その後レピーダは、数日間村に滞在し、村の人たちの頼みで色々な手伝いをした。小さな畑のジャガイモを収穫したり、山でタケノコを掘ったり、薪割りを手伝ったり。そのどれもを彼はいともたやすくこなし、その度に感謝された。しかし彼は顔色ひとつ変えずに、
「いえ、それほどのことではありません。あなたの教え方が分かりやすいだけです」
と謙遜するだけであった。ある日の夜、村の外から来たレピーダを歓迎する会合が、村長の家で行われていた。酔った老人たちが、そろって彼を賞賛している。それでも彼は、
「いえ、できることをしたまでです。それに、外から来た俺にこれほどのもてなしをしていただいて、こちらこそありがたいです」
と、態度を変えることはなかった。酔った老人たちがひっきりなしに絡んでくるが、苦笑交じりに受け答えするミオと違い、レピーダは酒も飲まずに表情ひとつ崩さない。その様子を見かねたミオが、彼に耳打ちする。

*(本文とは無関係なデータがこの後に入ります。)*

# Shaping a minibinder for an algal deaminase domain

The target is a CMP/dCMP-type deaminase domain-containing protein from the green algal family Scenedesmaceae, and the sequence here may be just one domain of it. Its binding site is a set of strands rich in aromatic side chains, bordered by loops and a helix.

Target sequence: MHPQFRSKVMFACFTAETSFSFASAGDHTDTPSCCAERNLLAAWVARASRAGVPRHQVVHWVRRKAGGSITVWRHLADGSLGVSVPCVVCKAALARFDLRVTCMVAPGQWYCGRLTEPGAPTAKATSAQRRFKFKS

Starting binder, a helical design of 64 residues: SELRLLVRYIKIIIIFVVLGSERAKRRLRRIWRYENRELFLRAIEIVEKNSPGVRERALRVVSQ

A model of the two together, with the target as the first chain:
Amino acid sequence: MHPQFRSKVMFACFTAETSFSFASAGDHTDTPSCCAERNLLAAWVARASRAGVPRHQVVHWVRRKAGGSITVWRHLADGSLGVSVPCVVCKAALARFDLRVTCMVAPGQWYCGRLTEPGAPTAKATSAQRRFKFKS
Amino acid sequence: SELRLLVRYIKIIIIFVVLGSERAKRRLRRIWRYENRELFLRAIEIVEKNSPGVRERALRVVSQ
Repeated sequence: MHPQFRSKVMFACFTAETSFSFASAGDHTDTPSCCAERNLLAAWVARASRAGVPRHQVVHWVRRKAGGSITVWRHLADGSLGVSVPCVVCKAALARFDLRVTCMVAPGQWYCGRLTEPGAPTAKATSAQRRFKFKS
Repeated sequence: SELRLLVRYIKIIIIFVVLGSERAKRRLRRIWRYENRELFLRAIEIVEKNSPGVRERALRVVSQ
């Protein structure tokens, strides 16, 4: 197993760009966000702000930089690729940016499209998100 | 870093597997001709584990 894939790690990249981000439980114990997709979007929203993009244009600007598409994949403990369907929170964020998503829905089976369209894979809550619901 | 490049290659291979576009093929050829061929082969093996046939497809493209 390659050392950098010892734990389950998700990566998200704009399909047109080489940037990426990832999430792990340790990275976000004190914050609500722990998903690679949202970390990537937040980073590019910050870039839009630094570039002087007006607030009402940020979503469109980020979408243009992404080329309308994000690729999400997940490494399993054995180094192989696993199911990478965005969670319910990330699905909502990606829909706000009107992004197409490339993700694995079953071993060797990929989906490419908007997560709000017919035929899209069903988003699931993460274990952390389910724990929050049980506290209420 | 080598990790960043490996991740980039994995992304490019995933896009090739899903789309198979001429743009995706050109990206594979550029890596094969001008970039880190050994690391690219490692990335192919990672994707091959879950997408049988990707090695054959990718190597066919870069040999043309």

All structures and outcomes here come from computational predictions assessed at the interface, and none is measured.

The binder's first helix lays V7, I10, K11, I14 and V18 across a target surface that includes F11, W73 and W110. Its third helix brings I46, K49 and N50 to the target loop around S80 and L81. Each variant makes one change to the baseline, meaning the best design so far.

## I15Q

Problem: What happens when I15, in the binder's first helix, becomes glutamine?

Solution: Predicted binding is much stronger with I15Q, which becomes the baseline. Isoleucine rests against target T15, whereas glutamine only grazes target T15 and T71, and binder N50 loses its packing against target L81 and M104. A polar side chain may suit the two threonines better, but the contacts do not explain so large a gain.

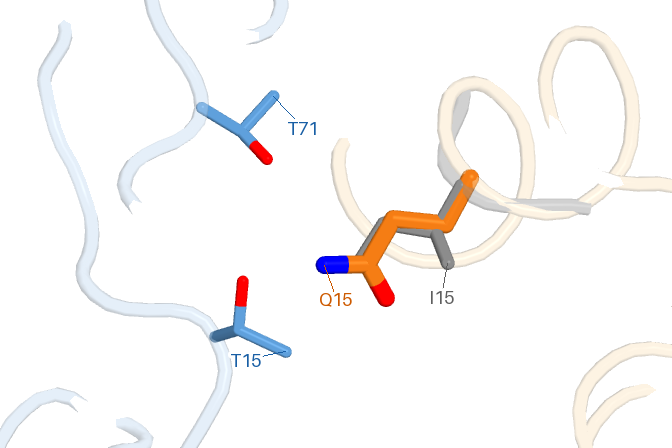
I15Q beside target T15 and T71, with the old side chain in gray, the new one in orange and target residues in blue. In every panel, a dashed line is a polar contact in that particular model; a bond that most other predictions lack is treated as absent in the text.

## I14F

「もしかして、こういうことって苦手だったりします?」
「ああ。こういった経験はあまりないからな」
「そういえば、ご職業はどんなことを? 見たところ、なんでもできるようですが」
「いや、俺は所詮旅人だ。ひとりだけで生きている、寂しい男さ」
「ひとり……ご家族は?」
「俺は生まれてから家族というものを知らない。俺が生きている意味を知りたい、だから旅をしている」
「そうでしたか……辛いことをお聞きして、ごめんなさい」
「いや、それほどでもない」
ここで村長が、レピーダにある依頼をしてきた。まともに働ける彼に、ここにずっと住んでほしいというものだ。その様子に合わせて、ほかの村人たちも頭を下げる。ここまで人に頼りにされたことのないレピーダは、内心困惑していた。酒に酔った老人たちの無理強いとも思えたし、それに彼は特に居場所を求めているわけでもない。だが、これほどまでに他人から頼りにされるのも、存外悪い気分ではない。しばらく考えても、彼には答えを出すことができなかった。そこで彼は、とりあえずこのような返答をした。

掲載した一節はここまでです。